◆ **Directions for this task**:
In the listing below, how many lines contain the string "rests"? Reply with the number alone.

◆ **Entries supplied**:

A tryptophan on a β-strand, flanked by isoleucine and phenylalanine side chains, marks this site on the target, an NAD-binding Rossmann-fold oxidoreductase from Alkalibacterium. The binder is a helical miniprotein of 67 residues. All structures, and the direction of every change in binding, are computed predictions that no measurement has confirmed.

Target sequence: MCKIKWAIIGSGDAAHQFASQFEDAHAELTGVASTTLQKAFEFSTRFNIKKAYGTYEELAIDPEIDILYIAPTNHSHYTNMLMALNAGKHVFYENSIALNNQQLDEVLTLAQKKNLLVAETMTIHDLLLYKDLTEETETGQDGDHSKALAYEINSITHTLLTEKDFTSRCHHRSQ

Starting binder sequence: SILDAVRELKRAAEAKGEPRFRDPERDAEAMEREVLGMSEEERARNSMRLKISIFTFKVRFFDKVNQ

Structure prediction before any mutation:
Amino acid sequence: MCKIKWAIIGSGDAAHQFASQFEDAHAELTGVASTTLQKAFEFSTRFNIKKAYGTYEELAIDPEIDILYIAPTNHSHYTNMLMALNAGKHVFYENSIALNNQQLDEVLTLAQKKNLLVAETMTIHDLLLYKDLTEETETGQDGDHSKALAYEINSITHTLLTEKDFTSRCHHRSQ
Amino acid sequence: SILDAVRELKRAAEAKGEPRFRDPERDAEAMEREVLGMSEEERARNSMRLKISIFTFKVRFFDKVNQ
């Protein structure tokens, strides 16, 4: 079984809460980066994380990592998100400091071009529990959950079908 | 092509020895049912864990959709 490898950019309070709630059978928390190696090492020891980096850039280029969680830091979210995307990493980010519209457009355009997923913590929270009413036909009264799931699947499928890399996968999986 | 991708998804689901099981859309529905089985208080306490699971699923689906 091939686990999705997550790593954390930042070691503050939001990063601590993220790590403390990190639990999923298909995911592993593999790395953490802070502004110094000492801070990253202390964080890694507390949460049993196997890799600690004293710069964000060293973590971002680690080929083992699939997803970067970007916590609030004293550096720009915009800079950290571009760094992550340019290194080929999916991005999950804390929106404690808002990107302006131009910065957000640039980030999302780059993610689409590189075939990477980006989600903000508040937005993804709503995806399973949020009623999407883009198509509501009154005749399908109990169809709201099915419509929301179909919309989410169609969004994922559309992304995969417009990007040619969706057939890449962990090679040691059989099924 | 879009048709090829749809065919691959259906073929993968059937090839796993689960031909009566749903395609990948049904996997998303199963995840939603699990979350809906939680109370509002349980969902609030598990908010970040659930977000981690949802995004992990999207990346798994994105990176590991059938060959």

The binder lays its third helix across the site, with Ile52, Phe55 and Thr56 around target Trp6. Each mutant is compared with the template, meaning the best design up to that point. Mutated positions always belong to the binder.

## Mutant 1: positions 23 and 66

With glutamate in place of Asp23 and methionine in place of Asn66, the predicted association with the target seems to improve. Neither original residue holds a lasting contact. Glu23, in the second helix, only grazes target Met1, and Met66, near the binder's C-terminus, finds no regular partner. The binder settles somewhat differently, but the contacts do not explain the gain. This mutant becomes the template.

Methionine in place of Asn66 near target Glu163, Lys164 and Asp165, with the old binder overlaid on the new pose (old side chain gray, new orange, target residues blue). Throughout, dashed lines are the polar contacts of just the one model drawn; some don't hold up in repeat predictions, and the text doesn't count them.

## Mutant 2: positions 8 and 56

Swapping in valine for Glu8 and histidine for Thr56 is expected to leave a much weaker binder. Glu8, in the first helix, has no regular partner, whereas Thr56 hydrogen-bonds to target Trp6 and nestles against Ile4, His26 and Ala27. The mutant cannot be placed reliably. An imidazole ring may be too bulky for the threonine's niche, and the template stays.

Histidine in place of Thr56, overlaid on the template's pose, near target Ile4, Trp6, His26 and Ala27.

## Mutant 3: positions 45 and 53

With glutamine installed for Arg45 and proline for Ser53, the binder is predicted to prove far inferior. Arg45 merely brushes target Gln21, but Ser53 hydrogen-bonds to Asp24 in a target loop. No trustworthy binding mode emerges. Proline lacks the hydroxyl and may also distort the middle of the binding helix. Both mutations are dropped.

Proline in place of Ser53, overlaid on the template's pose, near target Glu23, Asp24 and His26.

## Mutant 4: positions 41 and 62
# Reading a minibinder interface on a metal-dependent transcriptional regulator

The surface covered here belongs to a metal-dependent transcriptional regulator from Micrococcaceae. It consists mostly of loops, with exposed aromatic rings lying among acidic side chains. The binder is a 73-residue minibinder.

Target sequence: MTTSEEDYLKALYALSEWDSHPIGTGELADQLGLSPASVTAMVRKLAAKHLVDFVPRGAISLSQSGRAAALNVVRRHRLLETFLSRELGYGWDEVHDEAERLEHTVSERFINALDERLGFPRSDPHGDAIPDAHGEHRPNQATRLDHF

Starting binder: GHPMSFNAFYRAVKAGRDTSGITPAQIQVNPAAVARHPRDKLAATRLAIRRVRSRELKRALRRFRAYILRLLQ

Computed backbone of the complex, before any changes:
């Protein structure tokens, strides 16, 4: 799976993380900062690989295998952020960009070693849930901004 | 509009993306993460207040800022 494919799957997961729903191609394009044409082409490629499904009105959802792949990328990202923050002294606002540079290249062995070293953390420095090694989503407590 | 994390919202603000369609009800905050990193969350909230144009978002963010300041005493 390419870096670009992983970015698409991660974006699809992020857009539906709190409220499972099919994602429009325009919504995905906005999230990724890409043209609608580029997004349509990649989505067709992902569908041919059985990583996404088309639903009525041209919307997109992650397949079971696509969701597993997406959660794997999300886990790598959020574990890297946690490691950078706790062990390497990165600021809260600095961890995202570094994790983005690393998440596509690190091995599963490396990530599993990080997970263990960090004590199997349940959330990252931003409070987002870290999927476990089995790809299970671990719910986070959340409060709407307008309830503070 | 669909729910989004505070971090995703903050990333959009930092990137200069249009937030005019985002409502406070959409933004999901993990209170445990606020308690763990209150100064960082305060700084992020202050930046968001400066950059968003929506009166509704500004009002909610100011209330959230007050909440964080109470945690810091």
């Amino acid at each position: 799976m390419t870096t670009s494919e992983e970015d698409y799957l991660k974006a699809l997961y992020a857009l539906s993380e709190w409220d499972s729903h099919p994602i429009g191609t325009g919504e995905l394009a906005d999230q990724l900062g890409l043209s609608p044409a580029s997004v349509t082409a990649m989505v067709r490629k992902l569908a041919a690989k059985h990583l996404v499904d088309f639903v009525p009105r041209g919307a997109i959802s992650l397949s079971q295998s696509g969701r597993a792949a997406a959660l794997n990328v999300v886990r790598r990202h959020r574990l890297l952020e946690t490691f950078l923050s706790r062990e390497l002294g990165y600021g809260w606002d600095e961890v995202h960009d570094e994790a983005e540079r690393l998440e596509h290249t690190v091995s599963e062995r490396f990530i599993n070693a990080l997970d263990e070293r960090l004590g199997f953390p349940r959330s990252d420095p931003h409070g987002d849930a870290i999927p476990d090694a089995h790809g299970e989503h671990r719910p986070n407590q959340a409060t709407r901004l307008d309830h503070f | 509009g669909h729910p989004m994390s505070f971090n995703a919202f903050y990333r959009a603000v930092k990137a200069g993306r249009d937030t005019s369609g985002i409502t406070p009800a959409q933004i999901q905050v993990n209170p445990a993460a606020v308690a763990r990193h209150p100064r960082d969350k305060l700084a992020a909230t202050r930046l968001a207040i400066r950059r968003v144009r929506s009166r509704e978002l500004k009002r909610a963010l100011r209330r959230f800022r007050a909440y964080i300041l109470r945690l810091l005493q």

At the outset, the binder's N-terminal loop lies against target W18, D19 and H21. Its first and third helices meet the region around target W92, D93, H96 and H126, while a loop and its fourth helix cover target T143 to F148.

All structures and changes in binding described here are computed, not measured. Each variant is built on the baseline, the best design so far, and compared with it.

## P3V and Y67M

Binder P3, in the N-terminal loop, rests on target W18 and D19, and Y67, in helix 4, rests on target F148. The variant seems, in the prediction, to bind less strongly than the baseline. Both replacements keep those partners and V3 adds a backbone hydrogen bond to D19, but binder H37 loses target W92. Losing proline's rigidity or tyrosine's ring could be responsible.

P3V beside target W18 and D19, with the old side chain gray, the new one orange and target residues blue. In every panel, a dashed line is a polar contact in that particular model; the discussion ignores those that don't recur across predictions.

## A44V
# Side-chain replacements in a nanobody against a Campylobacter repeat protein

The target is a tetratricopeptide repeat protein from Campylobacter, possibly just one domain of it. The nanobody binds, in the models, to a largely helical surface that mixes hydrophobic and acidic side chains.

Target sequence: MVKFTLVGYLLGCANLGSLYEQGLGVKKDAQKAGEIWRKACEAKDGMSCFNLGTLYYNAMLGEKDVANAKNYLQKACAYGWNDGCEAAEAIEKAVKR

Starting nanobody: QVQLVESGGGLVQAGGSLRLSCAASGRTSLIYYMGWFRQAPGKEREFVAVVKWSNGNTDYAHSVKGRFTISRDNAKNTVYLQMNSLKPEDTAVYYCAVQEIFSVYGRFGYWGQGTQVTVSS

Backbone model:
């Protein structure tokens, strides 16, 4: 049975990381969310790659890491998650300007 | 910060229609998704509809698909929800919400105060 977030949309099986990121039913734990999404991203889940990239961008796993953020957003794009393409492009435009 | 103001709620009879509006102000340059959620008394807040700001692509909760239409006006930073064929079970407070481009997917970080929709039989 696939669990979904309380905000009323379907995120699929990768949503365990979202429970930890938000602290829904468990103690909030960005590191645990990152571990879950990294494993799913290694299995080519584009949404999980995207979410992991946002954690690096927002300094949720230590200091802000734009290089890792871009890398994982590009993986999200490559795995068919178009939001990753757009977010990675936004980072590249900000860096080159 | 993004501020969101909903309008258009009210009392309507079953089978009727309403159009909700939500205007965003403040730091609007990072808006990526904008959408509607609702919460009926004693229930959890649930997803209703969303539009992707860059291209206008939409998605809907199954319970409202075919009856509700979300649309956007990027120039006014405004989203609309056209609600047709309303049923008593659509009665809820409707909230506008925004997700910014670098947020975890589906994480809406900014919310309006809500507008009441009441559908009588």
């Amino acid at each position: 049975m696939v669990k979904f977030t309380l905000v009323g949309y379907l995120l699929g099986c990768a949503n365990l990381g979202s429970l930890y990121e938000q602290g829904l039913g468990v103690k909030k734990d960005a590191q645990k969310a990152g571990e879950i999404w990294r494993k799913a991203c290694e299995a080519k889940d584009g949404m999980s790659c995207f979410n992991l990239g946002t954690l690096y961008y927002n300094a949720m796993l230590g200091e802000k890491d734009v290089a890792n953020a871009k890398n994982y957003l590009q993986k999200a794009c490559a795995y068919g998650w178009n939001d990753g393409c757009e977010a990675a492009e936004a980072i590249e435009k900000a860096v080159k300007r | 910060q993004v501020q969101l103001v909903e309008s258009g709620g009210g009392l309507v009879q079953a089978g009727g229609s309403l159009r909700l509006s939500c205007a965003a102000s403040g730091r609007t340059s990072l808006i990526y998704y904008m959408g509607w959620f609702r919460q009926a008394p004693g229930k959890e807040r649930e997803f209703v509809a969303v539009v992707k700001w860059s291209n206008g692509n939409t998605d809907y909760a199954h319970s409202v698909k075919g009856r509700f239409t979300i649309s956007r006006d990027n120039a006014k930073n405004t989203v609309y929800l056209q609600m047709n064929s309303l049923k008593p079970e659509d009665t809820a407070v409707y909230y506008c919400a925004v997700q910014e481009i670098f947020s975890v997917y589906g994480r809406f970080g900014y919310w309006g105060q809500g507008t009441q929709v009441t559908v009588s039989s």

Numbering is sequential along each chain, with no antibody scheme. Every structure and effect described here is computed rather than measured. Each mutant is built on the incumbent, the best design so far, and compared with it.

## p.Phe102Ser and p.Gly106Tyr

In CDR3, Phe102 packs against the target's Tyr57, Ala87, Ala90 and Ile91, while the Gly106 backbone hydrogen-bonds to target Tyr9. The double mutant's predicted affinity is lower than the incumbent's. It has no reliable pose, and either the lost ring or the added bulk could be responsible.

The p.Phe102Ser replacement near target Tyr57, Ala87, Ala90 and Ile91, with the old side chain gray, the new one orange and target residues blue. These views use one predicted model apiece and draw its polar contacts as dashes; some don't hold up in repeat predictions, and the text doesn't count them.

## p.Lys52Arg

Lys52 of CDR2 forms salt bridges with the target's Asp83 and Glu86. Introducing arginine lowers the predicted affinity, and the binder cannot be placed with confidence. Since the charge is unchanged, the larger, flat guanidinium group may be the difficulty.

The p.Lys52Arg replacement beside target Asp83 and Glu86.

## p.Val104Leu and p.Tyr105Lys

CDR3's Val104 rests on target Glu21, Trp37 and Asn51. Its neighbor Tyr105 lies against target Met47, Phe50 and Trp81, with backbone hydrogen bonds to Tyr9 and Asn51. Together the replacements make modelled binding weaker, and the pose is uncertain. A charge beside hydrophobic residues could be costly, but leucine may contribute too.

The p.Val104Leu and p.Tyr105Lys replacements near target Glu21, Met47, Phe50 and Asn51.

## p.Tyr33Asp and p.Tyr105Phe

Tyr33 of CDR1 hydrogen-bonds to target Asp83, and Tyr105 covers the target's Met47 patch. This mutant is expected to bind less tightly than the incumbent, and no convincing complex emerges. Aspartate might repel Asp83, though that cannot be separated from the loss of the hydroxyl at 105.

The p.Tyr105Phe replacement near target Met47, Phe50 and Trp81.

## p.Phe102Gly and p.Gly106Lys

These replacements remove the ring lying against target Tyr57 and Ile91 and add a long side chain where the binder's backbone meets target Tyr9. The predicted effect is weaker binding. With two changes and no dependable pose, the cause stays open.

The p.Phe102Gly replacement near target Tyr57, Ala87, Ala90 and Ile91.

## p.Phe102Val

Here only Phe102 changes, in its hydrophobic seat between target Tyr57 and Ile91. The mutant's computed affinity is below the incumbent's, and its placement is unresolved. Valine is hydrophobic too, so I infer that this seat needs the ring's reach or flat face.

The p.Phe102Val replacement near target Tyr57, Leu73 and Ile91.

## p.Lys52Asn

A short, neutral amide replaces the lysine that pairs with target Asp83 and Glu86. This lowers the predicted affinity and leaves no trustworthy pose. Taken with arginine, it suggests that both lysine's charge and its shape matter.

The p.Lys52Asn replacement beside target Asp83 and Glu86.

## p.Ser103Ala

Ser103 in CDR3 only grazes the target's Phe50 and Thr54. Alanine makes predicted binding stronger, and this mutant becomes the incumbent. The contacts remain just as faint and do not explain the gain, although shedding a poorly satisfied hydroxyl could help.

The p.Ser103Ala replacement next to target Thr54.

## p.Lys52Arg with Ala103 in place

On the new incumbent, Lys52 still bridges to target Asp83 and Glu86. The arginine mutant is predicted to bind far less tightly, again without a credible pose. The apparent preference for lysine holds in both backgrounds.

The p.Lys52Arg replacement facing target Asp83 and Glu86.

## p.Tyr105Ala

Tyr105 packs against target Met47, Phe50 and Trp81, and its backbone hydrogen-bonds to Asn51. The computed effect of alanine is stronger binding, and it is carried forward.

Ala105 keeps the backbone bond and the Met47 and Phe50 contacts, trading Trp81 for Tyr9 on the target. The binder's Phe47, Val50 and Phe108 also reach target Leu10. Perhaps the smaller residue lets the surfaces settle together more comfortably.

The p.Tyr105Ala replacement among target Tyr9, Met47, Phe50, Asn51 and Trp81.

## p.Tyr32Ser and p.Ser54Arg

◆ **Written response**:
2